▸ GOAL OF THE EXERCISE: When you reach a picture, leave it out; output everything else in the records exactly.

▸ DATA FOR PROCESSING:
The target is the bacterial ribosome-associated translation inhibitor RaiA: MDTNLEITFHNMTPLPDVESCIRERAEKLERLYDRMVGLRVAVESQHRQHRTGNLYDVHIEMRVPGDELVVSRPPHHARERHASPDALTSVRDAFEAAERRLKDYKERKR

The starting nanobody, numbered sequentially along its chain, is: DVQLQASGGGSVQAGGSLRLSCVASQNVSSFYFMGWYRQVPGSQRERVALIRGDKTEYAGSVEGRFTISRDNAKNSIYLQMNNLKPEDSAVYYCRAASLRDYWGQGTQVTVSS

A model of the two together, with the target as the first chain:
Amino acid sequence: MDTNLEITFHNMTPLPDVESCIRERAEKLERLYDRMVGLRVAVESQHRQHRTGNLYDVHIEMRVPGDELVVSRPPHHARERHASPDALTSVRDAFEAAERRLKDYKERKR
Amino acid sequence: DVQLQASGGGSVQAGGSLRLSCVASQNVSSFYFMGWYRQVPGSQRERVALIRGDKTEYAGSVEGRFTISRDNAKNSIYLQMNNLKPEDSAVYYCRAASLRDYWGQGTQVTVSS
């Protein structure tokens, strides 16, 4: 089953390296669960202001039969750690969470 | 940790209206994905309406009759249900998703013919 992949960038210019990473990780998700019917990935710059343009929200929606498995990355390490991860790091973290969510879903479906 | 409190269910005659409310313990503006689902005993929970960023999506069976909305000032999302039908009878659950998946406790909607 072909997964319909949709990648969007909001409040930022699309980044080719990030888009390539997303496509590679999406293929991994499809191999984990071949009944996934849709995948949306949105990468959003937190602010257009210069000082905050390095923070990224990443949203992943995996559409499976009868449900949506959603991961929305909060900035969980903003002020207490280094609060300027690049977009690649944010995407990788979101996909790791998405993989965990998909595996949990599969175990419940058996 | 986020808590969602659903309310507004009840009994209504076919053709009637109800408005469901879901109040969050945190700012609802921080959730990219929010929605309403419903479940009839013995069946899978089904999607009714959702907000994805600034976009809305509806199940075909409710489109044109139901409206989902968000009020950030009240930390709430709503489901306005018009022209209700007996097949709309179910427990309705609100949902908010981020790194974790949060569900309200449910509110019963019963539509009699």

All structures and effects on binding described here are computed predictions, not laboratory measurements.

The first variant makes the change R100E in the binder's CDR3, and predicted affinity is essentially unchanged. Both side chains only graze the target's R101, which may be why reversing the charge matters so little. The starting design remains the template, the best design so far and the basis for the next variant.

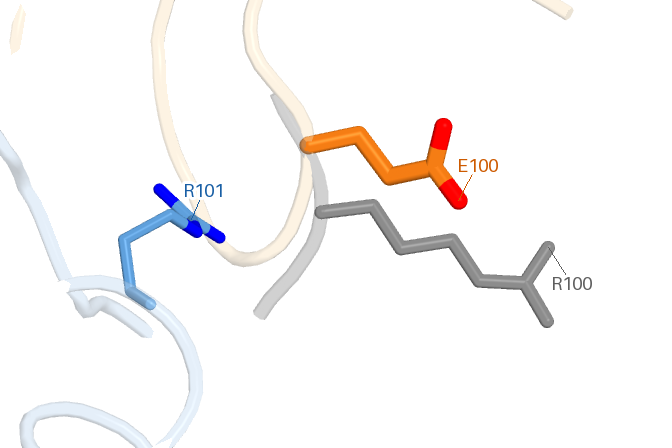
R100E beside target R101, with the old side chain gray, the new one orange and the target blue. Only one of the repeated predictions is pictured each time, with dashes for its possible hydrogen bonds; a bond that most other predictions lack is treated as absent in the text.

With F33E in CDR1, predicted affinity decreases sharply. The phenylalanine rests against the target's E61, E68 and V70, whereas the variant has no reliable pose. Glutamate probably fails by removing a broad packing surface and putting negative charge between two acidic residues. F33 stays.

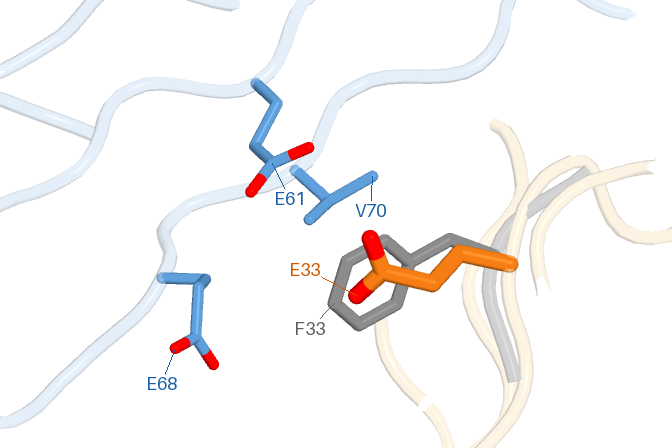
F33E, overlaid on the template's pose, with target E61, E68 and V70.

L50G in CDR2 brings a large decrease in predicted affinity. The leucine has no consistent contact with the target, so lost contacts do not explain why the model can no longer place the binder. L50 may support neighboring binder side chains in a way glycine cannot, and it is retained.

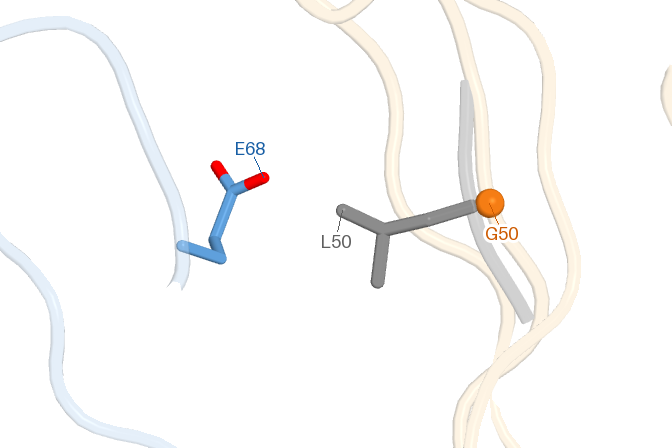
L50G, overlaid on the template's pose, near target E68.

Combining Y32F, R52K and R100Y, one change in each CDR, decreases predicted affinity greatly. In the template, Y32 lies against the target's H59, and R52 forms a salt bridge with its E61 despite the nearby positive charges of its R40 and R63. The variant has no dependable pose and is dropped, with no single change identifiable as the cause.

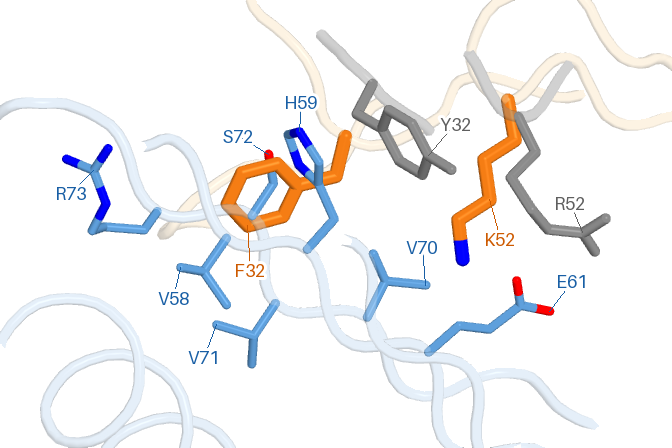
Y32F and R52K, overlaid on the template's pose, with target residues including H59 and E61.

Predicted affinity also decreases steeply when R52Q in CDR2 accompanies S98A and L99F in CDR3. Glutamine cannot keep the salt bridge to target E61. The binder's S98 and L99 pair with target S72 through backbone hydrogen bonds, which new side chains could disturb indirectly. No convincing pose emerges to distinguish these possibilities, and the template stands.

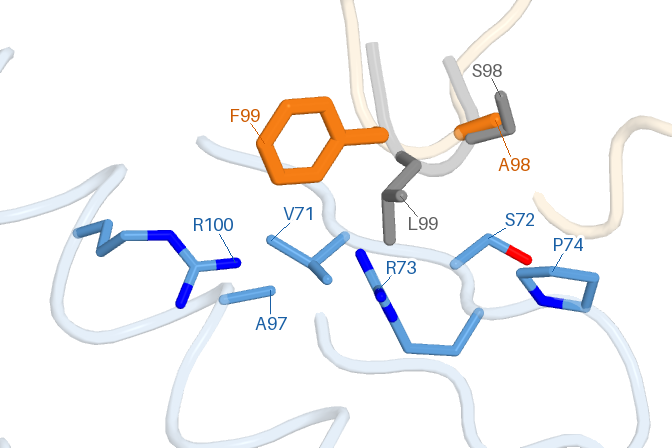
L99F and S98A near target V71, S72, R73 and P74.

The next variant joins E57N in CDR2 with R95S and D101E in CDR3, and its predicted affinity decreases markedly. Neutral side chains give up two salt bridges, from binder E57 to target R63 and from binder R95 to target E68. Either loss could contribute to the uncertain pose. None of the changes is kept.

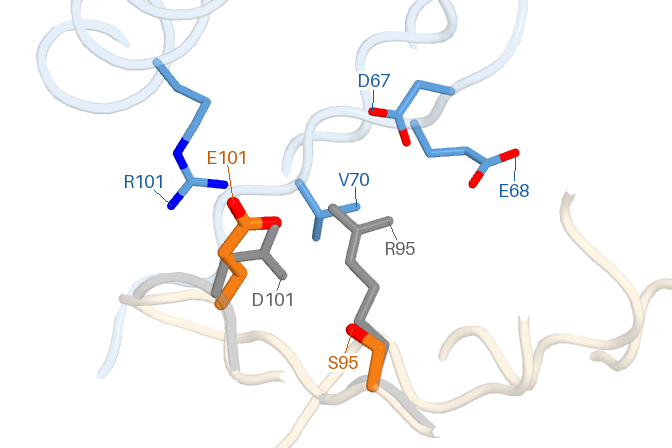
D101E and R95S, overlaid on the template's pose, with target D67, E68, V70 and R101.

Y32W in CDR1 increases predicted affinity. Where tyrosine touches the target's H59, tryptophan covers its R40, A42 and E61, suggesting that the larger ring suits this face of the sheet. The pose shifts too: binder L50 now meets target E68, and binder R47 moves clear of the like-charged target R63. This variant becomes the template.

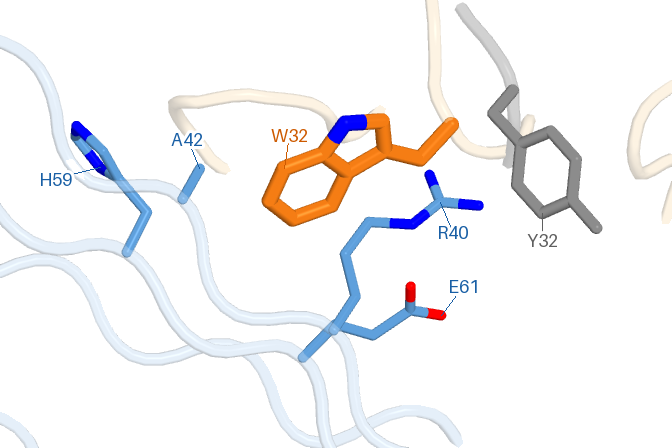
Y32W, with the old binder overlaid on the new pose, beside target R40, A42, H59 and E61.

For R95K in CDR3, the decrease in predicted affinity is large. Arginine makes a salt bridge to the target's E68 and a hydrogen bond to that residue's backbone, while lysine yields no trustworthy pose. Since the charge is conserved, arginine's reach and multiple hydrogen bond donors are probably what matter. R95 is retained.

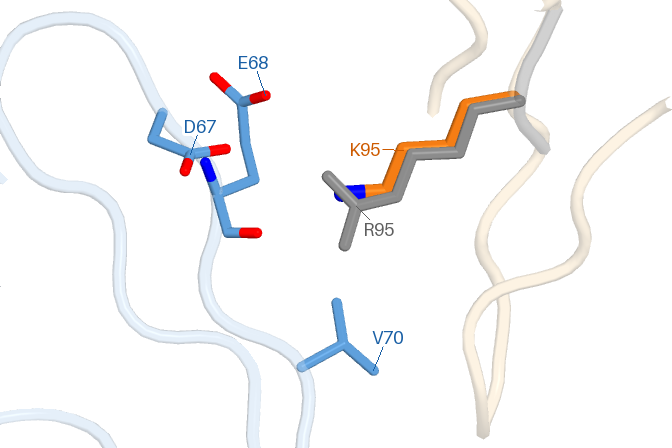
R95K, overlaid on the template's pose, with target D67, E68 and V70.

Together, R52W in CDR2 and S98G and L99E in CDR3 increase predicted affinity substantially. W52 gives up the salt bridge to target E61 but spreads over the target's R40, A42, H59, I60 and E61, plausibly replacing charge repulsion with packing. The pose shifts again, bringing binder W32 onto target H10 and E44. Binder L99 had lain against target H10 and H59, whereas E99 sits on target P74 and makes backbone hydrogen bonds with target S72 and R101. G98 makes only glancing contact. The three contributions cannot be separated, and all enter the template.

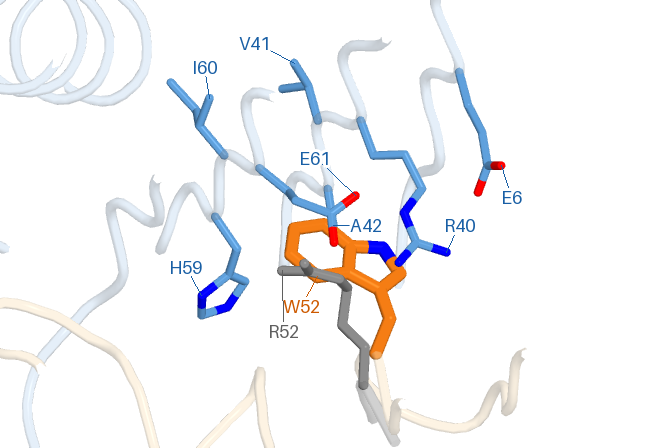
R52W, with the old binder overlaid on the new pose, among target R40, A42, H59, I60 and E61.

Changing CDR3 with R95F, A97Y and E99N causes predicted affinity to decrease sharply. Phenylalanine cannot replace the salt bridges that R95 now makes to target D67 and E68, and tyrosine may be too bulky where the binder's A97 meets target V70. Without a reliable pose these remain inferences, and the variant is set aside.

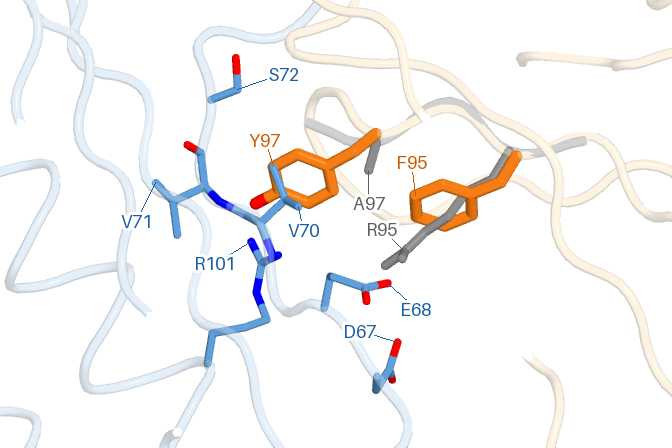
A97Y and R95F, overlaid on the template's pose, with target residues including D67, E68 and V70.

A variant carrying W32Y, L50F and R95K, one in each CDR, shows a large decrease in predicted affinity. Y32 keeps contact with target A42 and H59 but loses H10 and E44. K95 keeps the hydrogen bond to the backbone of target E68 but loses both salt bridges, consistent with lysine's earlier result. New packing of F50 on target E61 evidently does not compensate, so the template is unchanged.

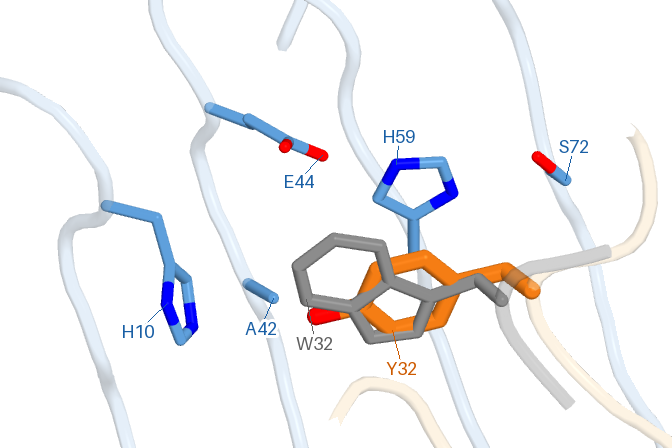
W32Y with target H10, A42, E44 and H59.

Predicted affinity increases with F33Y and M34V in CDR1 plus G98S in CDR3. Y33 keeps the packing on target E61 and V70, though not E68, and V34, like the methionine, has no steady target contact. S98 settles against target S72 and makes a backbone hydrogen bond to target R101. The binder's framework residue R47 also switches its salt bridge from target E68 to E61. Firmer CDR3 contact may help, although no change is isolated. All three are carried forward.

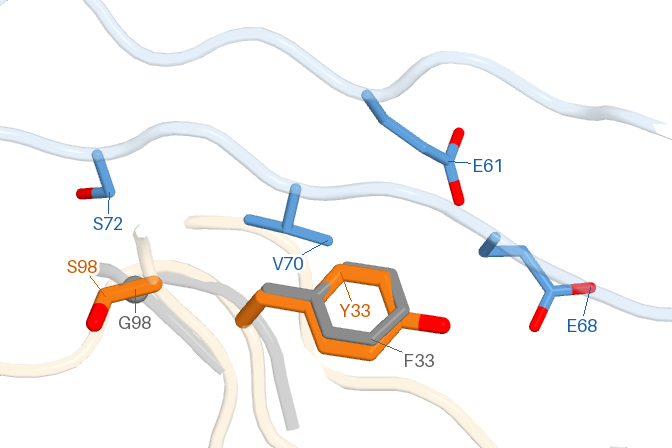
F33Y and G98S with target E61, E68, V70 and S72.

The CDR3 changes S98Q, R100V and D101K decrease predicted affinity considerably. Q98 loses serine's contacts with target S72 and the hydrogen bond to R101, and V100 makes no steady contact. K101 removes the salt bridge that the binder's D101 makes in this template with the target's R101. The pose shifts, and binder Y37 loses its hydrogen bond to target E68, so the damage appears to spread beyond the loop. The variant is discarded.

▸ REPLY TO THE EXERCISE:
The target is the bacterial ribosome-associated translation inhibitor RaiA: MDTNLEITFHNMTPLPDVESCIRERAEKLERLYDRMVGLRVAVESQHRQHRTGNLYDVHIEMRVPGDELVVSRPPHHARERHASPDALTSVRDAFEAAERRLKDYKERKR

The starting nanobody, numbered sequentially along its chain, is: DVQLQASGGGSVQAGGSLRLSCVASQNVSSFYFMGWYRQVPGSQRERVALIRGDKTEYAGSVEGRFTISRDNAKNSIYLQMNNLKPEDSAVYYCRAASLRDYWGQGTQVTVSS

A model of the two together, with the target as the first chain:
Amino acid sequence: MDTNLEITFHNMTPLPDVESCIRERAEKLERLYDRMVGLRVAVESQHRQHRTGNLYDVHIEMRVPGDELVVSRPPHHARERHASPDALTSVRDAFEAAERRLKDYKERKR
Amino acid sequence: DVQLQASGGGSVQAGGSLRLSCVASQNVSSFYFMGWYRQVPGSQRERVALIRGDKTEYAGSVEGRFTISRDNAKNSIYLQMNNLKPEDSAVYYCRAASLRDYWGQGTQVTVSS
């Protein structure tokens, strides 16, 4: 089953390296669960202001039969750690969470 | 940790209206994905309406009759249900998703013919 992949960038210019990473990780998700019917990935710059343009929200929606498995990355390490991860790091973290969510879903479906 | 409190269910005659409310313990503006689902005993929970960023999506069976909305000032999302039908009878659950998946406790909607 072909997964319909949709990648969007909001409040930022699309980044080719990030888009390539997303496509590679999406293929991994499809191999984990071949009944996934849709995948949306949105990468959003937190602010257009210069000082905050390095923070990224990443949203992943995996559409499976009868449900949506959603991961929305909060900035969980903003002020207490280094609060300027690049977009690649944010995407990788979101996909790791998405993989965990998909595996949990599969175990419940058996 | 986020808590969602659903309310507004009840009994209504076919053709009637109800408005469901879901109040969050945190700012609802921080959730990219929010929605309403419903479940009839013995069946899978089904999607009714959702907000994805600034976009809305509806199940075909409710489109044109139901409206989902968000009020950030009240930390709430709503489901306005018009022209209700007996097949709309179910427990309705609100949902908010981020790194974790949060569900309200449910509110019963019963539509009699």

All structures and effects on binding described here are computed predictions, not laboratory measurements.

The first variant makes the change R100E in the binder's CDR3, and predicted affinity is essentially unchanged. Both side chains only graze the target's R101, which may be why reversing the charge matters so little. The starting design remains the template, the best design so far and the basis for the next variant.

R100E beside target R101, with the old side chain gray, the new one orange and the target blue. Only one of the repeated predictions is pictured each time, with dashes for its possible hydrogen bonds; a bond that most other predictions lack is treated as absent in the text.

With F33E in CDR1, predicted affinity decreases sharply. The phenylalanine rests against the target's E61, E68 and V70, whereas the variant has no reliable pose. Glutamate probably fails by removing a broad packing surface and putting negative charge between two acidic residues. F33 stays.

F33E, overlaid on the template's pose, with target E61, E68 and V70.

L50G in CDR2 brings a large decrease in predicted affinity. The leucine has no consistent contact with the target, so lost contacts do not explain why the model can no longer place the binder. L50 may support neighboring binder side chains in a way glycine cannot, and it is retained.

L50G, overlaid on the template's pose, near target E68.

Combining Y32F, R52K and R100Y, one change in each CDR, decreases predicted affinity greatly. In the template, Y32 lies against the target's H59, and R52 forms a salt bridge with its E61 despite the nearby positive charges of its R40 and R63. The variant has no dependable pose and is dropped, with no single change identifiable as the cause.

Y32F and R52K, overlaid on the template's pose, with target residues including H59 and E61.

Predicted affinity also decreases steeply when R52Q in CDR2 accompanies S98A and L99F in CDR3. Glutamine cannot keep the salt bridge to target E61. The binder's S98 and L99 pair with target S72 through backbone hydrogen bonds, which new side chains could disturb indirectly. No convincing pose emerges to distinguish these possibilities, and the template stands.

L99F and S98A near target V71, S72, R73 and P74.

The next variant joins E57N in CDR2 with R95S and D101E in CDR3, and its predicted affinity decreases markedly. Neutral side chains give up two salt bridges, from binder E57 to target R63 and from binder R95 to target E68. Either loss could contribute to the uncertain pose. None of the changes is kept.

D101E and R95S, overlaid on the template's pose, with target D67, E68, V70 and R101.

Y32W in CDR1 increases predicted affinity. Where tyrosine touches the target's H59, tryptophan covers its R40, A42 and E61, suggesting that the larger ring suits this face of the sheet. The pose shifts too: binder L50 now meets target E68, and binder R47 moves clear of the like-charged target R63. This variant becomes the template.

Y32W, with the old binder overlaid on the new pose, beside target R40, A42, H59 and E61.

For R95K in CDR3, the decrease in predicted affinity is large. Arginine makes a salt bridge to the target's E68 and a hydrogen bond to that residue's backbone, while lysine yields no trustworthy pose. Since the charge is conserved, arginine's reach and multiple hydrogen bond donors are probably what matter. R95 is retained.

R95K, overlaid on the template's pose, with target D67, E68 and V70.

Together, R52W in CDR2 and S98G and L99E in CDR3 increase predicted affinity substantially. W52 gives up the salt bridge to target E61 but spreads over the target's R40, A42, H59, I60 and E61, plausibly replacing charge repulsion with packing. The pose shifts again, bringing binder W32 onto target H10 and E44. Binder L99 had lain against target H10 and H59, whereas E99 sits on target P74 and makes backbone hydrogen bonds with target S72 and R101. G98 makes only glancing contact. The three contributions cannot be separated, and all enter the template.

R52W, with the old binder overlaid on the new pose, among target R40, A42, H59, I60 and E61.

Changing CDR3 with R95F, A97Y and E99N causes predicted affinity to decrease sharply. Phenylalanine cannot replace the salt bridges that R95 now makes to target D67 and E68, and tyrosine may be too bulky where the binder's A97 meets target V70. Without a reliable pose these remain inferences, and the variant is set aside.

A97Y and R95F, overlaid on the template's pose, with target residues including D67, E68 and V70.

A variant carrying W32Y, L50F and R95K, one in each CDR, shows a large decrease in predicted affinity. Y32 keeps contact with target A42 and H59 but loses H10 and E44. K95 keeps the hydrogen bond to the backbone of target E68 but loses both salt bridges, consistent with lysine's earlier result. New packing of F50 on target E61 evidently does not compensate, so the template is unchanged.

W32Y with target H10, A42, E44 and H59.

Predicted affinity increases with F33Y and M34V in CDR1 plus G98S in CDR3. Y33 keeps the packing on target E61 and V70, though not E68, and V34, like the methionine, has no steady target contact. S98 settles against target S72 and makes a backbone hydrogen bond to target R101. The binder's framework residue R47 also switches its salt bridge from target E68 to E61. Firmer CDR3 contact may help, although no change is isolated. All three are carried forward.

F33Y and G98S with target E61, E68, V70 and S72.

The CDR3 changes S98Q, R100V and D101K decrease predicted affinity considerably. Q98 loses serine's contacts with target S72 and the hydrogen bond to R101, and V100 makes no steady contact. K101 removes the salt bridge that the binder's D101 makes in this template with the target's R101. The pose shifts, and binder Y37 loses its hydrogen bond to target E68, so the damage appears to spread beyond the loop. The variant is discarded.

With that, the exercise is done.